Records contained in a dataset:
Content starts
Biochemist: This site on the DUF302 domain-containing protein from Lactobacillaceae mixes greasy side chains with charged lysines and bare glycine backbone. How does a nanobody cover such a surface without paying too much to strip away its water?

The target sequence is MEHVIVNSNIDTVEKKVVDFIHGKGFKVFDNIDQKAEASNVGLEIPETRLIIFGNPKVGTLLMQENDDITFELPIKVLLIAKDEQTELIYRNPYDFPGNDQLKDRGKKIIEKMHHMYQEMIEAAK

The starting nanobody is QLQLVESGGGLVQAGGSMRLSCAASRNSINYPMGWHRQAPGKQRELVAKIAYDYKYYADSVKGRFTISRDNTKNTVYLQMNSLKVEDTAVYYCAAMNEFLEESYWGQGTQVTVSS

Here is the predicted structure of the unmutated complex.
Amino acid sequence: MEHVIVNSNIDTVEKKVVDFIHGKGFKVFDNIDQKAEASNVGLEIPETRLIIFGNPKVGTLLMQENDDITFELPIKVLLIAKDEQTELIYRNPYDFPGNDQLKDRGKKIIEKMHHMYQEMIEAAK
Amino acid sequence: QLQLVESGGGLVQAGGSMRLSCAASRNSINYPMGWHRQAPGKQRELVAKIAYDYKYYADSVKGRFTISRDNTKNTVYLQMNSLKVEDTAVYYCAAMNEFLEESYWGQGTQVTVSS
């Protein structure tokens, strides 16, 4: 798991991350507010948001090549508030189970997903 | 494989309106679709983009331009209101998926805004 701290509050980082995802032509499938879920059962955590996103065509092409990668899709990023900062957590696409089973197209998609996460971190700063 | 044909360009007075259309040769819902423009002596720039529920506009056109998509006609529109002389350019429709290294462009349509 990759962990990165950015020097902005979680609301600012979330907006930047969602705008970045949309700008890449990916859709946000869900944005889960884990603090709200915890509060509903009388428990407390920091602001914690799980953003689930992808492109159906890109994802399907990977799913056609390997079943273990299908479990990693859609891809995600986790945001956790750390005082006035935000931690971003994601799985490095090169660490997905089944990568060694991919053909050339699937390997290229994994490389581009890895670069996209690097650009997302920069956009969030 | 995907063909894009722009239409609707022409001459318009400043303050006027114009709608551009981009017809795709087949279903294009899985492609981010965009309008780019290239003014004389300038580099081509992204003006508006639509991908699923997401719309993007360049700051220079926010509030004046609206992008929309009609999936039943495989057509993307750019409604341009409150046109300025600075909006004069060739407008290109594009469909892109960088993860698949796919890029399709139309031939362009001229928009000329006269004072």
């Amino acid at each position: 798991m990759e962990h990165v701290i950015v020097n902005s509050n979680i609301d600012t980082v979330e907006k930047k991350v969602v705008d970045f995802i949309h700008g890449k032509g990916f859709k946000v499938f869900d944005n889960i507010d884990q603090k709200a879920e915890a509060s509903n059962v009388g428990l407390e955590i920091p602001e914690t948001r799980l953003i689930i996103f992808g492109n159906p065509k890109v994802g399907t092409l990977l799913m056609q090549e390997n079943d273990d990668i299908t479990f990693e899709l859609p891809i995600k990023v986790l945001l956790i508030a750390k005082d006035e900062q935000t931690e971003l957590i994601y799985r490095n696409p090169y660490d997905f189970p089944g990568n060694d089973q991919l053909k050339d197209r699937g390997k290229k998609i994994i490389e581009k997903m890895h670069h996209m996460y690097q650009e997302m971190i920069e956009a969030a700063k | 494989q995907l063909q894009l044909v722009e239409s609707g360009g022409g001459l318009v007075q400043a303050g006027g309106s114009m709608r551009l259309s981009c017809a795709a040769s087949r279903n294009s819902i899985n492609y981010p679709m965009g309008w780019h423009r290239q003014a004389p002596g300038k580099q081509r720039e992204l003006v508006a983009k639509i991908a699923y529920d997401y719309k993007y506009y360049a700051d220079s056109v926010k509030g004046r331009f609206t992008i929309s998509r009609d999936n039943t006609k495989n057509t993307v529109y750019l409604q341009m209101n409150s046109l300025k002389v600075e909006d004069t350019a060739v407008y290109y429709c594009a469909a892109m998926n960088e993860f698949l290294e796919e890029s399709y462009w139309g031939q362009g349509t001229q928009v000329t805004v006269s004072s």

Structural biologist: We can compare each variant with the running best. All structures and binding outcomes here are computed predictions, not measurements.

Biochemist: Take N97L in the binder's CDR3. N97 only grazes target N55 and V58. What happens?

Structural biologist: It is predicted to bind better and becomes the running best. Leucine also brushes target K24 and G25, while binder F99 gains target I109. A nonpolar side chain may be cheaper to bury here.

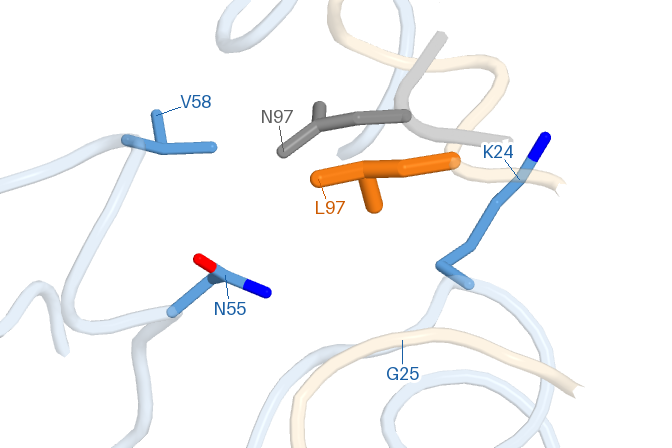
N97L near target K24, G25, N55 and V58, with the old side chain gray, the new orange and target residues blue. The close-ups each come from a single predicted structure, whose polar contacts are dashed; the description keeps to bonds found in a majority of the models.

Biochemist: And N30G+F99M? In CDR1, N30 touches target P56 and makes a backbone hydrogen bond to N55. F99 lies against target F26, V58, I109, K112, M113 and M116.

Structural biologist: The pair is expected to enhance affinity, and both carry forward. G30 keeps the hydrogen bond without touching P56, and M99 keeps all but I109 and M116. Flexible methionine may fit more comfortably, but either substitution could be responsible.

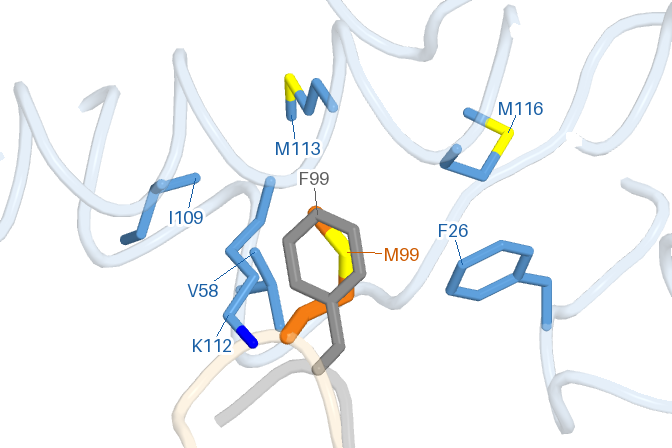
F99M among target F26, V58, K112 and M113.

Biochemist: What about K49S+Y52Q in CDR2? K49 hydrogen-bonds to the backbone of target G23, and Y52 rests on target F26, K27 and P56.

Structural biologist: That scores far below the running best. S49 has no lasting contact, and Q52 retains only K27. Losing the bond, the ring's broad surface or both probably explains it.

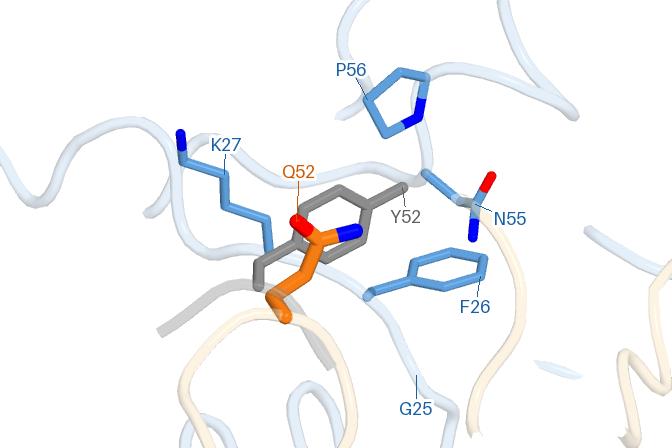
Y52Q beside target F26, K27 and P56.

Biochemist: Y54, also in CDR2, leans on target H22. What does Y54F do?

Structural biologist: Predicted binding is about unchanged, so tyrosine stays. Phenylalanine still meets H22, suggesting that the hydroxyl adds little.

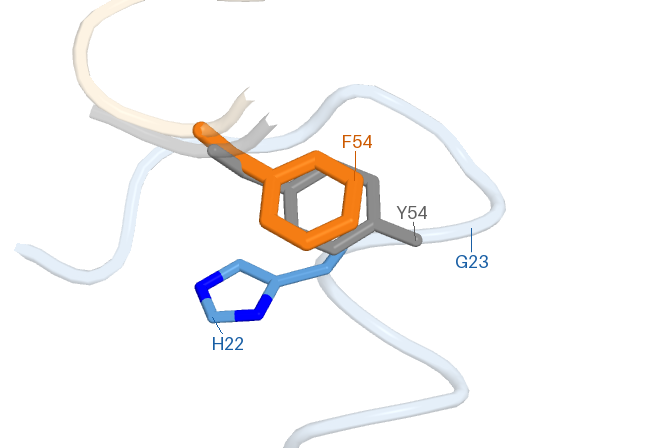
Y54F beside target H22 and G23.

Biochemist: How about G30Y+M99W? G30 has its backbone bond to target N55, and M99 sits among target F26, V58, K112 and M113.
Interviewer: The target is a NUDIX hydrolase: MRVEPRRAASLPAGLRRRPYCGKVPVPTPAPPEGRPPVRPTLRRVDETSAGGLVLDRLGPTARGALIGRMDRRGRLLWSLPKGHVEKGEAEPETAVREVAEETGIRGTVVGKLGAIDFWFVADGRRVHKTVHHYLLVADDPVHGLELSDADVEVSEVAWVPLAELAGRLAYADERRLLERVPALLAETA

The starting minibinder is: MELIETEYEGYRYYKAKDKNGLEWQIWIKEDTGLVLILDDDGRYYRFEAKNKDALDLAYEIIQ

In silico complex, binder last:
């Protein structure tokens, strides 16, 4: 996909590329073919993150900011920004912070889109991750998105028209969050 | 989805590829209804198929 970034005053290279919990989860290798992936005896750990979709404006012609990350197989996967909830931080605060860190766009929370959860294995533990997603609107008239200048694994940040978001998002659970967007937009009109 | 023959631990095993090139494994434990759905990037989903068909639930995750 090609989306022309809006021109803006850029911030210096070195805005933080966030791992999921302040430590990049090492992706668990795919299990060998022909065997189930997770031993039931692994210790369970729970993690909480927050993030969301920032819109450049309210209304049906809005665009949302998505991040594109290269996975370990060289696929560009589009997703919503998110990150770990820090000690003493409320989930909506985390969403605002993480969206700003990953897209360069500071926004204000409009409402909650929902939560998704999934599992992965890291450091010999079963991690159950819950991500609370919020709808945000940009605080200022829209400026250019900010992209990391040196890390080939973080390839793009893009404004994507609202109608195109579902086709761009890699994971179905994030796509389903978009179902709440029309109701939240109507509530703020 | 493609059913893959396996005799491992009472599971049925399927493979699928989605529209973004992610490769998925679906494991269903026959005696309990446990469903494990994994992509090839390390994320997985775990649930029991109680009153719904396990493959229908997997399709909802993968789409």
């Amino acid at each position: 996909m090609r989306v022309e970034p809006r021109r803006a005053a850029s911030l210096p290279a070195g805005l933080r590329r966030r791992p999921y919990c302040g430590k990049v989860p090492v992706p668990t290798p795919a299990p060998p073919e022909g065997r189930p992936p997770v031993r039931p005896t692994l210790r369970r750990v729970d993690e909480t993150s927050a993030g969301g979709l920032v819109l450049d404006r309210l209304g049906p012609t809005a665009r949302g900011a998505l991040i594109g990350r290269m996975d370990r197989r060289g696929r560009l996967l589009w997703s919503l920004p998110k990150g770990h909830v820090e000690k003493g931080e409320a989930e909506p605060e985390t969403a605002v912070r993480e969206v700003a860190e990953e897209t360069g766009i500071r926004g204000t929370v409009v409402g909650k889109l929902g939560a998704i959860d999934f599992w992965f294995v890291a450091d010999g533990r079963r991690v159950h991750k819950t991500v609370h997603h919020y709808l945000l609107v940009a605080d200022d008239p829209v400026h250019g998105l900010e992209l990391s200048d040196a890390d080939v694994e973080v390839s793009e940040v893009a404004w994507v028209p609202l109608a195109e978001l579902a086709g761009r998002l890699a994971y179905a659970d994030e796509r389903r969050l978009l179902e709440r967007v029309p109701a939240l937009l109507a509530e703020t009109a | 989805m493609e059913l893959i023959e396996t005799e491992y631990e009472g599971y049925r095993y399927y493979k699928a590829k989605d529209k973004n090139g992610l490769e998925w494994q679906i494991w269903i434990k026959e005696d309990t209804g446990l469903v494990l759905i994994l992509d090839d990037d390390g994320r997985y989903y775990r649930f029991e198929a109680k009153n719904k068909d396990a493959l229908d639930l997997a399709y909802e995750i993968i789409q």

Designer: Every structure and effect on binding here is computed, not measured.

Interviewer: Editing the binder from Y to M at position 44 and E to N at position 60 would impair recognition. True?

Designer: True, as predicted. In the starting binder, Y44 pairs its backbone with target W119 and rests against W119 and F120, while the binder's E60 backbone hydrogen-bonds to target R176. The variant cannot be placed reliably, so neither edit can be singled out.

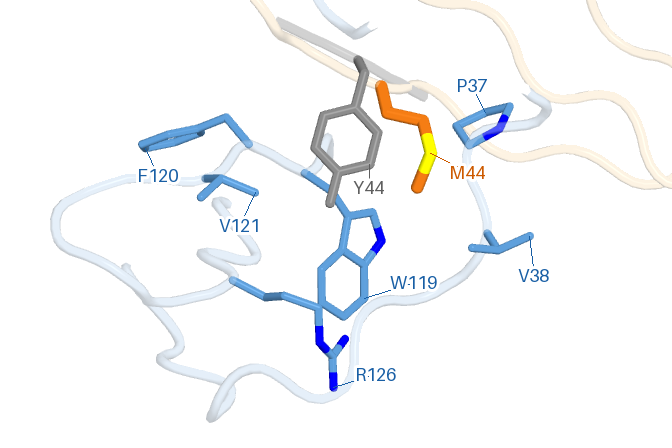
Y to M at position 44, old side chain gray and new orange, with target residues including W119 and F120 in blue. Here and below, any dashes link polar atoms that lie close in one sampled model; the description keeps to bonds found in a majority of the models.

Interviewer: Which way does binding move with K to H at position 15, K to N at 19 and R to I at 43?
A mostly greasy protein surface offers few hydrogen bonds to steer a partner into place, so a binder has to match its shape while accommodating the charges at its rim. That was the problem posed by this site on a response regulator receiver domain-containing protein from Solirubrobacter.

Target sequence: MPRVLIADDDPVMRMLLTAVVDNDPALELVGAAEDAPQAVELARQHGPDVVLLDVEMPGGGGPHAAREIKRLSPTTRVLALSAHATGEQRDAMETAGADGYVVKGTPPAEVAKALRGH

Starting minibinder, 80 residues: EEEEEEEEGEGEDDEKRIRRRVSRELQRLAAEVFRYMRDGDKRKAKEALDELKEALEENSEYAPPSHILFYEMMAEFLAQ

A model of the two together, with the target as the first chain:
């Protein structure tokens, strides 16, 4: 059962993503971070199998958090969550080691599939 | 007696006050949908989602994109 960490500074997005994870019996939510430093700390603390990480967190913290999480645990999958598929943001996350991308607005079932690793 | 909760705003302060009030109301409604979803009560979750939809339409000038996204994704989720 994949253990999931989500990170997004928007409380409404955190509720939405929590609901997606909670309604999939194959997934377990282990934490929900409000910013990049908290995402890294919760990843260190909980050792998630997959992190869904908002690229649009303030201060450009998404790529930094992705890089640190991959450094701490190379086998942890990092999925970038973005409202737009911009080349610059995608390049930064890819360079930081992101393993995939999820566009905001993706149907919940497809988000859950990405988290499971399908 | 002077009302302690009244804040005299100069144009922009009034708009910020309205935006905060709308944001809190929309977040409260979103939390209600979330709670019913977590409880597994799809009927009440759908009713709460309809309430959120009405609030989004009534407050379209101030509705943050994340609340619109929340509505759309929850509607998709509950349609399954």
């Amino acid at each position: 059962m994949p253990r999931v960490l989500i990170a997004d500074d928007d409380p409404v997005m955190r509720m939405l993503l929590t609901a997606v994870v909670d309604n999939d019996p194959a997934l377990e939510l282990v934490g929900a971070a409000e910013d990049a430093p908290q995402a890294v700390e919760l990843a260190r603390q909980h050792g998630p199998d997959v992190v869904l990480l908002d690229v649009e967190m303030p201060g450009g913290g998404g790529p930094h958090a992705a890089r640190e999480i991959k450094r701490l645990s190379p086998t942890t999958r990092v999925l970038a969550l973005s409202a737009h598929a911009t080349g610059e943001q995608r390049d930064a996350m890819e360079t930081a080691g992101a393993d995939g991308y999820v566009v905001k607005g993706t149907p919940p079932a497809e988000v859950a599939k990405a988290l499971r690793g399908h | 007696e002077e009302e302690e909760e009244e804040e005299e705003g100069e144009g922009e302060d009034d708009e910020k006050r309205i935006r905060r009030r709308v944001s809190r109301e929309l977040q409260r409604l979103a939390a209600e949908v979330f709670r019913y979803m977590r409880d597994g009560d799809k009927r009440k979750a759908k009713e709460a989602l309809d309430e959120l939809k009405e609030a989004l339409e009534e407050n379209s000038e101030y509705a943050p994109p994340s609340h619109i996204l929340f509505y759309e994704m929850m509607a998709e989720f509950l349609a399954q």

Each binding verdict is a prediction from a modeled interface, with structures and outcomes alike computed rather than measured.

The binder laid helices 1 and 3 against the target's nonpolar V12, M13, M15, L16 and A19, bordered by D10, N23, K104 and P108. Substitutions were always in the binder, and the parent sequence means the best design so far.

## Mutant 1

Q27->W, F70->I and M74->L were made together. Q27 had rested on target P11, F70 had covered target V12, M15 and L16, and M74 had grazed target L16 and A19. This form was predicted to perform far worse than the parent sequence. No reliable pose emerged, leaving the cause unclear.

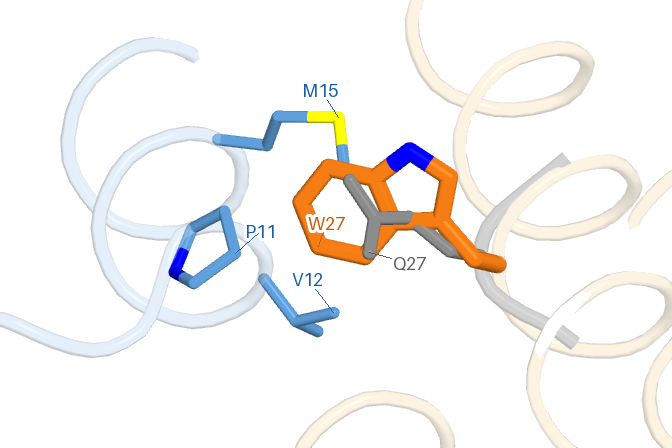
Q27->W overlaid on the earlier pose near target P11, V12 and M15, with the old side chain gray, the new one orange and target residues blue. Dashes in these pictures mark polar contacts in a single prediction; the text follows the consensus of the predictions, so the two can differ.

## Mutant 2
Content ends
* [TASK DIRECTIONS]
When the word "residues" shows up in a line of the entries, pull that line out.

* [RESPONSE BOX]
N97L near target K24, G25, N55 and V58, with the old side chain gray, the new orange and target residues blue. The close-ups each come from a single predicted structure, whose polar contacts are dashed; the description keeps to bonds found in a majority of the models.
Y to M at position 44, old side chain gray and new orange, with target residues including W119 and F120 in blue. Here and below, any dashes link polar atoms that lie close in one sampled model; the description keeps to bonds found in a majority of the models.
Starting minibinder, 80 residues: EEEEEEEEGEGEDDEKRIRRRVSRELQRLAAEVFRYMRDGDKRKAKEALDELKEALEENSEYAPPSHILFYEMMAEFLAQ
Q27->W overlaid on the earlier pose near target P11, V12 and M15, with the old side chain gray, the new one orange and target residues blue. Dashes in these pictures mark polar contacts in a single prediction; the text follows the consensus of the predictions, so the two can differ.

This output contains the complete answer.